▸ ASSIGNED TASK
Your answer should consist of every line in the records that holds "forms".

▸ GIVEN DATA

*** Begin section ***

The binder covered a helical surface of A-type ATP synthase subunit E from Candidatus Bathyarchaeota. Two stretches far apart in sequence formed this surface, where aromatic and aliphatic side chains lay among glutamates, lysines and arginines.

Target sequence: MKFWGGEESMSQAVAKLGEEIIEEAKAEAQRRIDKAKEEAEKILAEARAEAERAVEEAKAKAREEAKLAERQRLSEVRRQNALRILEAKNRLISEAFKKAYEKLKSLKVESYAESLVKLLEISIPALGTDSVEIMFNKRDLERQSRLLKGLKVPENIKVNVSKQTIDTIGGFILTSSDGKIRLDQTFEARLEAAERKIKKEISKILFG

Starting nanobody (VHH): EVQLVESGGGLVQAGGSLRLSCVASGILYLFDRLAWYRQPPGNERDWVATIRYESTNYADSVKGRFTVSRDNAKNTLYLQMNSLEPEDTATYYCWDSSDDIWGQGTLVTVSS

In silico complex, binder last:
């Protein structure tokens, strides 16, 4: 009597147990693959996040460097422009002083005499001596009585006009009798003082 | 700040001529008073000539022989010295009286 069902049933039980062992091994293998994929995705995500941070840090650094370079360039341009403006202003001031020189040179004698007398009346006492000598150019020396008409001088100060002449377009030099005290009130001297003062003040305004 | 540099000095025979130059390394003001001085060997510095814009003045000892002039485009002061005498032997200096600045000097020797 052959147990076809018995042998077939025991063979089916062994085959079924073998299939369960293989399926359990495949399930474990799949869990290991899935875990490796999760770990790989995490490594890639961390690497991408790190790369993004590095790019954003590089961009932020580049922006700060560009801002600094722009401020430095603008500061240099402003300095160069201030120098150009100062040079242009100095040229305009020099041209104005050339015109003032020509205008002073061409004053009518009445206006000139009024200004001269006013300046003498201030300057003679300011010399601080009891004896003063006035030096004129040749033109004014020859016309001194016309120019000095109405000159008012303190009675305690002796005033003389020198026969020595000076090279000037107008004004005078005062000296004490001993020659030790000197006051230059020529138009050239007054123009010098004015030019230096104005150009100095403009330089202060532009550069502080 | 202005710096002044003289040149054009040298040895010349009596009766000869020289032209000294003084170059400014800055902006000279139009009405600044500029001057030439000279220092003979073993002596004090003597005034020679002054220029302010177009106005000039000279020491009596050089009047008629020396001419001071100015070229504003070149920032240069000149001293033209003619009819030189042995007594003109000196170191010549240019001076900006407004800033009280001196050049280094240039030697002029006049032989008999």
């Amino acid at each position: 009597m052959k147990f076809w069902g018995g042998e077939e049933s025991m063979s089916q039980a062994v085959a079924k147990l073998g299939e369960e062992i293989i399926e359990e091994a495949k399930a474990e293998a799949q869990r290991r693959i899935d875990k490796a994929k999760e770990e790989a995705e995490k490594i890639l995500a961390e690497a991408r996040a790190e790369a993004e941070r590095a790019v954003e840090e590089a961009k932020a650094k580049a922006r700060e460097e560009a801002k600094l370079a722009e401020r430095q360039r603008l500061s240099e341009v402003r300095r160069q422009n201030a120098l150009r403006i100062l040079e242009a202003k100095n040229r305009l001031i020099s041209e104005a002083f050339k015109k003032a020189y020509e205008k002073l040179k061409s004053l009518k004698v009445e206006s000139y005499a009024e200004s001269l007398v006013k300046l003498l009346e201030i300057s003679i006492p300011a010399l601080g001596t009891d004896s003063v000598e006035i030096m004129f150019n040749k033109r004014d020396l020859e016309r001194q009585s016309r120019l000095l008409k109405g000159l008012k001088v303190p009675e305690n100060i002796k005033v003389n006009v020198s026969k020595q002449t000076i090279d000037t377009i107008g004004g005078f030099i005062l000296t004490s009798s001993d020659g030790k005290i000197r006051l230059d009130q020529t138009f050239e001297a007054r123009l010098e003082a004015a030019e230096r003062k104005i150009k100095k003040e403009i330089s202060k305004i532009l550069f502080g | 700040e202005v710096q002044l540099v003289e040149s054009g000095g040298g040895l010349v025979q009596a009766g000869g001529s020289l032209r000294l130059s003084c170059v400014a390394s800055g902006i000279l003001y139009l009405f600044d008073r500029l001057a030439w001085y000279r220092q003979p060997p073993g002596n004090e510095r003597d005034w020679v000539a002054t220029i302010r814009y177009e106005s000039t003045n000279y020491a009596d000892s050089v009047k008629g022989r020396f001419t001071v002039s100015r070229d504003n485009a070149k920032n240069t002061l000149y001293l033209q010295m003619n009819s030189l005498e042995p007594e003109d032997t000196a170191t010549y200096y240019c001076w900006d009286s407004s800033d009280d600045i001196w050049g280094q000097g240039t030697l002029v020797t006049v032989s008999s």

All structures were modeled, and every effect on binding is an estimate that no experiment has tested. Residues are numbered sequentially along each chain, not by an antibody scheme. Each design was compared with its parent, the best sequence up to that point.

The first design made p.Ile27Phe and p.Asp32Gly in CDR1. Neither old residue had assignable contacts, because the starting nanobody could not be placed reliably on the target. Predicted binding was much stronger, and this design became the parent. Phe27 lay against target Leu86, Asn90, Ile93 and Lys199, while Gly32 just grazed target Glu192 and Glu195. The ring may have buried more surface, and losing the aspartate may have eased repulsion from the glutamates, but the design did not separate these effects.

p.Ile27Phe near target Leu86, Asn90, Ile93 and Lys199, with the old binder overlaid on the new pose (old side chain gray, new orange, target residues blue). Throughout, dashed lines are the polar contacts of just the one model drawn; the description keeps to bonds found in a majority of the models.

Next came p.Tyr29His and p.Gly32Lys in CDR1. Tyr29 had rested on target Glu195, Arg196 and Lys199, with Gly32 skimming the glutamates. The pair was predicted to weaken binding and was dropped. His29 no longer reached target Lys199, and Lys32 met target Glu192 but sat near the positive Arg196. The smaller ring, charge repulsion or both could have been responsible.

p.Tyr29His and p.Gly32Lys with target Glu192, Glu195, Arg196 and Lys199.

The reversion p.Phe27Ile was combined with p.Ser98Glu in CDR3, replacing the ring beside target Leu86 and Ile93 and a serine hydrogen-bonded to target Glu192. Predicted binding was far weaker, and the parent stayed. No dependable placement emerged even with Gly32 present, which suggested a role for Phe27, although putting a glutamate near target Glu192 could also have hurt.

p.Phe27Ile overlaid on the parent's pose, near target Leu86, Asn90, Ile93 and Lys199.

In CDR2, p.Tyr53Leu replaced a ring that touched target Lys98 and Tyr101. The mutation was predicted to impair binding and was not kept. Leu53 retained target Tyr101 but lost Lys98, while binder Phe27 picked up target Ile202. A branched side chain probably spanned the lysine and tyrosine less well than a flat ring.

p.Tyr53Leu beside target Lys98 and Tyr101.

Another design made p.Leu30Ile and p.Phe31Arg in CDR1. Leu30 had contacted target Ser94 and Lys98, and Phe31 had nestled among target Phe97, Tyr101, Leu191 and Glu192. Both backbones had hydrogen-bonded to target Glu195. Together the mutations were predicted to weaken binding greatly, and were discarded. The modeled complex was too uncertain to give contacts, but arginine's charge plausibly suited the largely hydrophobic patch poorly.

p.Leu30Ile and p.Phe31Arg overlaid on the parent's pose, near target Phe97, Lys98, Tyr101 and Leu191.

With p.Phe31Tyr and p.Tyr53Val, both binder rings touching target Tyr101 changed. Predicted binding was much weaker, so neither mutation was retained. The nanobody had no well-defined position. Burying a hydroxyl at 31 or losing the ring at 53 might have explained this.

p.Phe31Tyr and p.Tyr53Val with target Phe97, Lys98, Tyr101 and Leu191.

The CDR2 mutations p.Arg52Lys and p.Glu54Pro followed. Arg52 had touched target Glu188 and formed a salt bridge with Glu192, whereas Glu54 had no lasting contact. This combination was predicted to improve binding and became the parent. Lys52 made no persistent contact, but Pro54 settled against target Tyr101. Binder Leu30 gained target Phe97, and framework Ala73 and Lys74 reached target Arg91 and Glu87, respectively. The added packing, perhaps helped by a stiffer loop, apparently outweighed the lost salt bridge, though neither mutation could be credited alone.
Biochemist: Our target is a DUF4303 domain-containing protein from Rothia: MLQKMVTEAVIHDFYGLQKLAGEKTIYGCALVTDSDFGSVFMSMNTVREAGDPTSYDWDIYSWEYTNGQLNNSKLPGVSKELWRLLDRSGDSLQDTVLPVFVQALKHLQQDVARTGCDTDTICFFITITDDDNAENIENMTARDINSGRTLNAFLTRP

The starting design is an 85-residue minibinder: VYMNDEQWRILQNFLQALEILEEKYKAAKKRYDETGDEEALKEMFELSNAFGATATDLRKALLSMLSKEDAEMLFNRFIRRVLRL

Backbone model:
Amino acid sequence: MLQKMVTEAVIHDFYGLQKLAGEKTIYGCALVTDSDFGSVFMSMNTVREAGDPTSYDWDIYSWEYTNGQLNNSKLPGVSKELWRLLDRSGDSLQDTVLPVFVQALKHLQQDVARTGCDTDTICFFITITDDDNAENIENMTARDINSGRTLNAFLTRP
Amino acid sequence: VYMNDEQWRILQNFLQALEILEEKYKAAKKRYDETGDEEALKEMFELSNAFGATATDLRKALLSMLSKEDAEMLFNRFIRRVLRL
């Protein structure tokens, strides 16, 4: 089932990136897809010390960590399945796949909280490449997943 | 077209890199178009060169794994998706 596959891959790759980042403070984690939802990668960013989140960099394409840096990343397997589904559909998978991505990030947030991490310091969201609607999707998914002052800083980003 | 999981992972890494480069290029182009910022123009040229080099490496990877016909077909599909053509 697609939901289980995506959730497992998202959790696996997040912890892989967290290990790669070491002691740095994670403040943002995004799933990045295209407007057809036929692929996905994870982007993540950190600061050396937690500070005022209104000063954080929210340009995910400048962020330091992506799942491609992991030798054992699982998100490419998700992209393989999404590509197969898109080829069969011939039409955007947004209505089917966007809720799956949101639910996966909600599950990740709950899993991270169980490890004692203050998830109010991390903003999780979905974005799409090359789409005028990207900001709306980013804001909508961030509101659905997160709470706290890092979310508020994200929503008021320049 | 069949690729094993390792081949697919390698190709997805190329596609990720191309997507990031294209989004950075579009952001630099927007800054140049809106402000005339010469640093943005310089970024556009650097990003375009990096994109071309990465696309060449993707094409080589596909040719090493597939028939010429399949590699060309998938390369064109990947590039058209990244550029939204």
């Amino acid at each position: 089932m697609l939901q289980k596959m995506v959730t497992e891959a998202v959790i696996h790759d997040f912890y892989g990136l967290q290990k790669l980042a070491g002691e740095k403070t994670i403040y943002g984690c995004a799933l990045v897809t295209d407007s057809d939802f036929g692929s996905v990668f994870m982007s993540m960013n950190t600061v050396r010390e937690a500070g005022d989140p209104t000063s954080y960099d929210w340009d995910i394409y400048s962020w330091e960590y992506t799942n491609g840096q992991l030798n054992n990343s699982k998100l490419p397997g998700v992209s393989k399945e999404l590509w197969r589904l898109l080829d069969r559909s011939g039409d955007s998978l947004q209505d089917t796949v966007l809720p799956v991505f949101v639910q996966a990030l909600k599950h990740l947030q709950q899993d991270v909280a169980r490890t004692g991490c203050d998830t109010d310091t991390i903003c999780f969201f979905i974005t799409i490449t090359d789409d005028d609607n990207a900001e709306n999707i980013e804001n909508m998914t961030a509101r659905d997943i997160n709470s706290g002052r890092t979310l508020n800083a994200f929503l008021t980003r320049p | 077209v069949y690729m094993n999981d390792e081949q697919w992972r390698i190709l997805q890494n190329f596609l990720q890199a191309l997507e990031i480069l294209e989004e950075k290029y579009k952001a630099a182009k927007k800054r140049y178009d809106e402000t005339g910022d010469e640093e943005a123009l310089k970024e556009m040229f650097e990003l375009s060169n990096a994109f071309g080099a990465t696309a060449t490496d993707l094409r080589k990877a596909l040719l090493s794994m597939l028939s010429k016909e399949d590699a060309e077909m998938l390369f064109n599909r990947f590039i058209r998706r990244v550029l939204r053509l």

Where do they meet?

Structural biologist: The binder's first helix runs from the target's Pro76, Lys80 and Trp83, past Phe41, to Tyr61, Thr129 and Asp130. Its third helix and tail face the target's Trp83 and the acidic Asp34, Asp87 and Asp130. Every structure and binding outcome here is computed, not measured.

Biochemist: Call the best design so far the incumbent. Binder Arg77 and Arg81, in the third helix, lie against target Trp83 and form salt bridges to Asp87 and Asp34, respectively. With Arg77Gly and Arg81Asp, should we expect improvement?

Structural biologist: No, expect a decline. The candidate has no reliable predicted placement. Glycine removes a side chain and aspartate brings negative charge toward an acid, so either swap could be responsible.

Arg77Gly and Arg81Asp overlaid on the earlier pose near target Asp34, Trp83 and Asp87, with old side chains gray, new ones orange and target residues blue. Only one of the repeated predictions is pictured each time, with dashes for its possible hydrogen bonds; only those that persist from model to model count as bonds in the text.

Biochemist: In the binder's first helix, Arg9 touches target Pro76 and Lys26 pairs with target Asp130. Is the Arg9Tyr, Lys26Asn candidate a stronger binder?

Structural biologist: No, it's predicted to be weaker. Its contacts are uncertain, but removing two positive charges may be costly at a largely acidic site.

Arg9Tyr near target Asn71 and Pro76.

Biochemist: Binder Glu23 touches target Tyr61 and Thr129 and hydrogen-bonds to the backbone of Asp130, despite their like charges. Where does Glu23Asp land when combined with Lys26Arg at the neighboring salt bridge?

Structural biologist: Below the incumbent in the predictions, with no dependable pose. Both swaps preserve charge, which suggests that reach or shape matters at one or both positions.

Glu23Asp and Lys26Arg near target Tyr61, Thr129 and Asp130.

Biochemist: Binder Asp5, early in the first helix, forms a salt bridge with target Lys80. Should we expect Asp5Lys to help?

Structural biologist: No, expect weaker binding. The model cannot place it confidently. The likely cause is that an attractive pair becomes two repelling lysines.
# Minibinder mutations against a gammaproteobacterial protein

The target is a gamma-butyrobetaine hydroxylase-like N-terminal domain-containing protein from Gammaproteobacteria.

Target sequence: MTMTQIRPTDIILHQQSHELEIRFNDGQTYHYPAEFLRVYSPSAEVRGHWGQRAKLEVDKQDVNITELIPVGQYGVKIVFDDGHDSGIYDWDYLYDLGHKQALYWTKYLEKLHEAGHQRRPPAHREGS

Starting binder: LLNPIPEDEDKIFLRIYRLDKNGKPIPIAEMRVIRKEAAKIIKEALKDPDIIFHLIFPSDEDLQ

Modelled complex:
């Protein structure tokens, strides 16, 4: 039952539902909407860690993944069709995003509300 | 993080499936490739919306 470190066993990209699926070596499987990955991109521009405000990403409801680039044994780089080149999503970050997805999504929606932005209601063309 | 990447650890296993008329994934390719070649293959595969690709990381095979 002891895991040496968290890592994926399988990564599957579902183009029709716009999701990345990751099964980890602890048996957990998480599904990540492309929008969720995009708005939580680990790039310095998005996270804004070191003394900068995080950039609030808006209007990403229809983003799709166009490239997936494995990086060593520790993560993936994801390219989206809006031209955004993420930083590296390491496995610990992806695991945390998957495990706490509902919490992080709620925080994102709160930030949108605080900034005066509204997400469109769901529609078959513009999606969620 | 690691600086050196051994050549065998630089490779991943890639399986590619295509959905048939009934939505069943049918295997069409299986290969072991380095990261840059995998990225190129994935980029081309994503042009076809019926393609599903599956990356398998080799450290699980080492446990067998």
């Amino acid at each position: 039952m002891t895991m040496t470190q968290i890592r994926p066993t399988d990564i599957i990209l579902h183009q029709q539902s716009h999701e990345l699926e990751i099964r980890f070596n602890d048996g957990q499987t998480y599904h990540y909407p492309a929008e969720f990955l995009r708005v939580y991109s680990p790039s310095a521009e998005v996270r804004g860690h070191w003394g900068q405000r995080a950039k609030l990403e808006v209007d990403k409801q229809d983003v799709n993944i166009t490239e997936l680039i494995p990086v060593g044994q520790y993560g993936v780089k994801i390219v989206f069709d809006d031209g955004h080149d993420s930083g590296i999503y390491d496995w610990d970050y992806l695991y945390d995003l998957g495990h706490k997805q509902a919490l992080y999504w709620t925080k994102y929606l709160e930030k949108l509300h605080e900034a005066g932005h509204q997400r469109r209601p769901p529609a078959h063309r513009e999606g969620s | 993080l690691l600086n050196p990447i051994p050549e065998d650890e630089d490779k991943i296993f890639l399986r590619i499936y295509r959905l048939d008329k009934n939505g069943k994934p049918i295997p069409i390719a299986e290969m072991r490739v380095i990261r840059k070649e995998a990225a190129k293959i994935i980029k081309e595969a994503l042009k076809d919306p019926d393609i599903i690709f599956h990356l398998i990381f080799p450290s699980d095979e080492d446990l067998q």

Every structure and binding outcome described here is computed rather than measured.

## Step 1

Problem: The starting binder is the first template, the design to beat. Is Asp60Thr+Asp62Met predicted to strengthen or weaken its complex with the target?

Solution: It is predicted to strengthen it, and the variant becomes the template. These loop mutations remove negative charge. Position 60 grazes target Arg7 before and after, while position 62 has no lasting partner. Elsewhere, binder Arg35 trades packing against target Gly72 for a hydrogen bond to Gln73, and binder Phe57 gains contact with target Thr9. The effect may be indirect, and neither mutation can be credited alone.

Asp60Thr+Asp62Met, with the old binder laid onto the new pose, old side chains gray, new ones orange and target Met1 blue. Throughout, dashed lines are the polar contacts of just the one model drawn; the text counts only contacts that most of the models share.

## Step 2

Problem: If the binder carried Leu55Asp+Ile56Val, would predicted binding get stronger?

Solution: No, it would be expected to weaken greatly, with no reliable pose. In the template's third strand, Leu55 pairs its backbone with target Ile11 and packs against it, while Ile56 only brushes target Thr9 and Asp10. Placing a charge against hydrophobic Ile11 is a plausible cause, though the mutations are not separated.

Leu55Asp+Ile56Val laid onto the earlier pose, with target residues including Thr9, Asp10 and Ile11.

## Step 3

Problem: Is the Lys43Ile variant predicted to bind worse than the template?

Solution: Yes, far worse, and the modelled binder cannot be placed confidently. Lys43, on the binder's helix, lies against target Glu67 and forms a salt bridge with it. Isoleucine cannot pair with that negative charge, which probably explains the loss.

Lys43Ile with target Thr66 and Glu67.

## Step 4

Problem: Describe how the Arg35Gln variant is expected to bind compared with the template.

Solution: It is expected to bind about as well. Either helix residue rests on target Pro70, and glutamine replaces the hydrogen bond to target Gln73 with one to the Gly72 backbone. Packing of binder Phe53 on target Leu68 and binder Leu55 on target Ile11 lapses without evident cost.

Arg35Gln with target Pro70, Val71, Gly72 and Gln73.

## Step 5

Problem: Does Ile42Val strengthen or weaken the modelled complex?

*** End section ***

▸ REPLY TO THE TASK
Biochemist: Binder Asp5, early in the first helix, forms a salt bridge with target Lys80. Should we expect Asp5Lys to help?
Solution: Yes, far worse, and the modelled binder cannot be placed confidently. Lys43, on the binder's helix, lies against target Glu67 and forms a salt bridge with it. Isoleucine cannot pair with that negative charge, which probably explains the loss.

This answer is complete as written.